I suck at angry birds. My little brother plays this game when he snags my phone and is now at level 9. I hopped on thinking I would kill a few birds before the pilot became an angry college professor and ordered our phones to go die. Yeah, I did not make it past level 2.

Nine pm means nothing. At home, 9pm is the time that I go say good night to my siblings and plunk down with the older sisters to watch a Psych. I usually rush home from work or cut friend dates short to be able to make it. When I was on this trip 9pm meant nothing. No one was waiting for me and it was the most depressing hour of my day. 

Censuring the commercials is not your biggest priority. We typically end up skipping commercials or muting them due to improper content. I quickly changed a channel after a TV show commercial involving major shooting came on out of pure instinct.

No one cares. I wandered around the 16t street mall, only ate at Chipotle, did not arrive back to my hotel room til 10 and no one even wondered where I was. I have been accused of loving my privacy (guilty), but it was so strange not having anyone waiting for me or sending my texts about how I should hurry up and meet them. 
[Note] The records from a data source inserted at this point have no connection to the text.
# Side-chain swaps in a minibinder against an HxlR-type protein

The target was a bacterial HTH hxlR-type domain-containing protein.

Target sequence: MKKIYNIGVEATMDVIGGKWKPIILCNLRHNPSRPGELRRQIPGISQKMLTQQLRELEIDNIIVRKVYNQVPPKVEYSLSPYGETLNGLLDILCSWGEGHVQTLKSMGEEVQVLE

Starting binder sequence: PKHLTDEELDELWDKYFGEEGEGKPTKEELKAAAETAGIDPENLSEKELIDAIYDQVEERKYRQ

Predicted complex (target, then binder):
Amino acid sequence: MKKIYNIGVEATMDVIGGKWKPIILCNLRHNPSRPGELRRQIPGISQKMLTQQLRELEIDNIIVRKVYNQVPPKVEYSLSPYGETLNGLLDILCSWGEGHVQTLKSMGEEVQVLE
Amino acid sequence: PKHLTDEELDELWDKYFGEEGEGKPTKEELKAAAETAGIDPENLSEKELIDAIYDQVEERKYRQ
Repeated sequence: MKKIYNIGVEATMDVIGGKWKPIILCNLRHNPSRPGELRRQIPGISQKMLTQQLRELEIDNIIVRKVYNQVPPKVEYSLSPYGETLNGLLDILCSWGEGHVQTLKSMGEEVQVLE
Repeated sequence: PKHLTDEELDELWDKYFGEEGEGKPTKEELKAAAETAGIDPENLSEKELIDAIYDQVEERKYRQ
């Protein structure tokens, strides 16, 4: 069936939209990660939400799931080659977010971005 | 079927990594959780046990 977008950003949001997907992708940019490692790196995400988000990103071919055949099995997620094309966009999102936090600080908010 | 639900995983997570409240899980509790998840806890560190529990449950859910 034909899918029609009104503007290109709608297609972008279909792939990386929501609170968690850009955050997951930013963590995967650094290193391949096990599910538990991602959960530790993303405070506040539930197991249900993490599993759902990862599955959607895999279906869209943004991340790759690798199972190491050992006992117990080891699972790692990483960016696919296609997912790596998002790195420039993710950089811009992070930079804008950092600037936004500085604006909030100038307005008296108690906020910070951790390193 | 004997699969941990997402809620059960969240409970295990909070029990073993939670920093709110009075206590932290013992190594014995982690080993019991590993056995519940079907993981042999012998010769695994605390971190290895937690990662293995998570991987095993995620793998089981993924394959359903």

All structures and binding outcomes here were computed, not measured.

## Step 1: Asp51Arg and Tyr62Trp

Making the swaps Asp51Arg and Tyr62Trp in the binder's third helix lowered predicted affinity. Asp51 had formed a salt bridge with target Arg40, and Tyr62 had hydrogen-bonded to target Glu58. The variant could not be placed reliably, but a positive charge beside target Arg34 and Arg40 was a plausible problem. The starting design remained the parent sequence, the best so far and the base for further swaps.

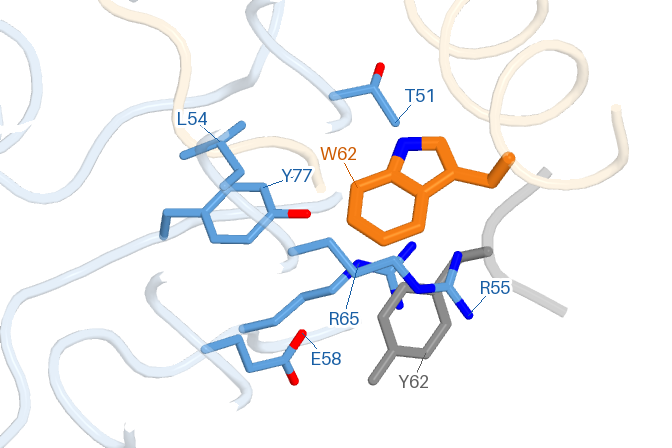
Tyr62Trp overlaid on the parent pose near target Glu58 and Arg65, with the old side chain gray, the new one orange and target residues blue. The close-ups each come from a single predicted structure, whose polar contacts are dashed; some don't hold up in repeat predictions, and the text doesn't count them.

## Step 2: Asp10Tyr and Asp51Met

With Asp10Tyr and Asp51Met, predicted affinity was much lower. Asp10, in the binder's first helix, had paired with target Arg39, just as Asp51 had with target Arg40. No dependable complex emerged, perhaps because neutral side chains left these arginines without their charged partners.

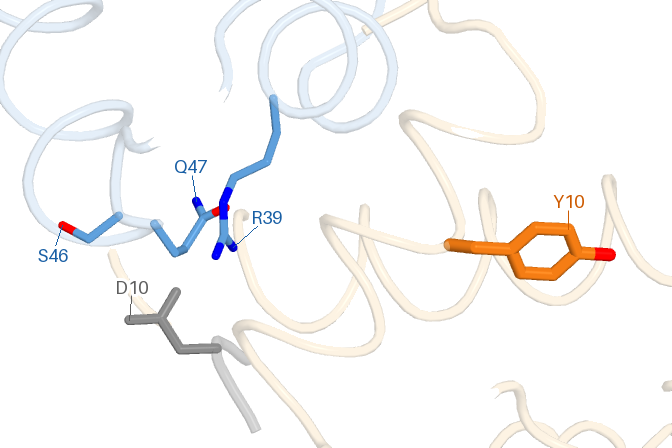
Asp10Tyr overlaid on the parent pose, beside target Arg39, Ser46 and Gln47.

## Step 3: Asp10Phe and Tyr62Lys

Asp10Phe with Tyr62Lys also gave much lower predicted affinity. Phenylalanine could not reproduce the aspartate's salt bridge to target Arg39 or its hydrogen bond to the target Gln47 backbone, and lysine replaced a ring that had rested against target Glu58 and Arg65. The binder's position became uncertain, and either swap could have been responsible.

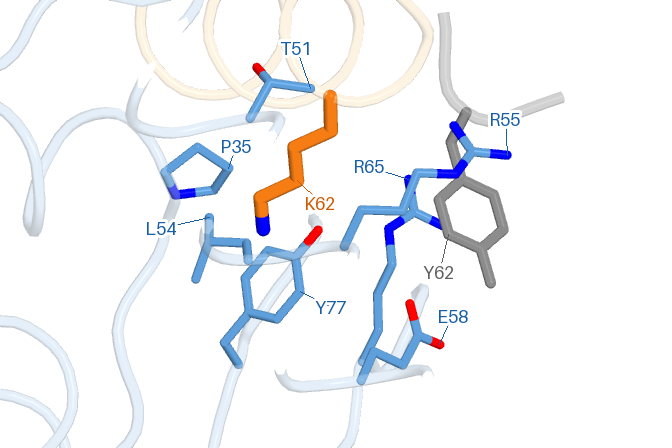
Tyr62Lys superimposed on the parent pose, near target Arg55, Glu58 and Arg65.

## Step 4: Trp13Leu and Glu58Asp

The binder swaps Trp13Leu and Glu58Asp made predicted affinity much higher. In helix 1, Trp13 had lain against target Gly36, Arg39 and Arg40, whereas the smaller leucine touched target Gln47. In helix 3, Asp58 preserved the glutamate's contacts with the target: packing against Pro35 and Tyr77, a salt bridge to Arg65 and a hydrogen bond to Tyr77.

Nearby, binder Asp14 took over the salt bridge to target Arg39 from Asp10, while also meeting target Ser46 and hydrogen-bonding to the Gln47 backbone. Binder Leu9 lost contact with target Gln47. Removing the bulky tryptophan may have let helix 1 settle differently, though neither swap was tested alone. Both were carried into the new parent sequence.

In the immortal words of people more intelligent than I,
                                 ''What fun is life when you've no one to share it with?"






Saturday, July 21, 2012

RUUUUNNNNNNN

We hit the slumps sometimes, but maybe when we hit the slumps we should hit them very fast and not linger in them. This is a poem...I use that term very loosely...I wrote during a dark time when all I really needed to do was get my rear in gear and stop pretending that I control the universe. Remember, it may read as dark but it's meant to be inspiring...or at least hopeful.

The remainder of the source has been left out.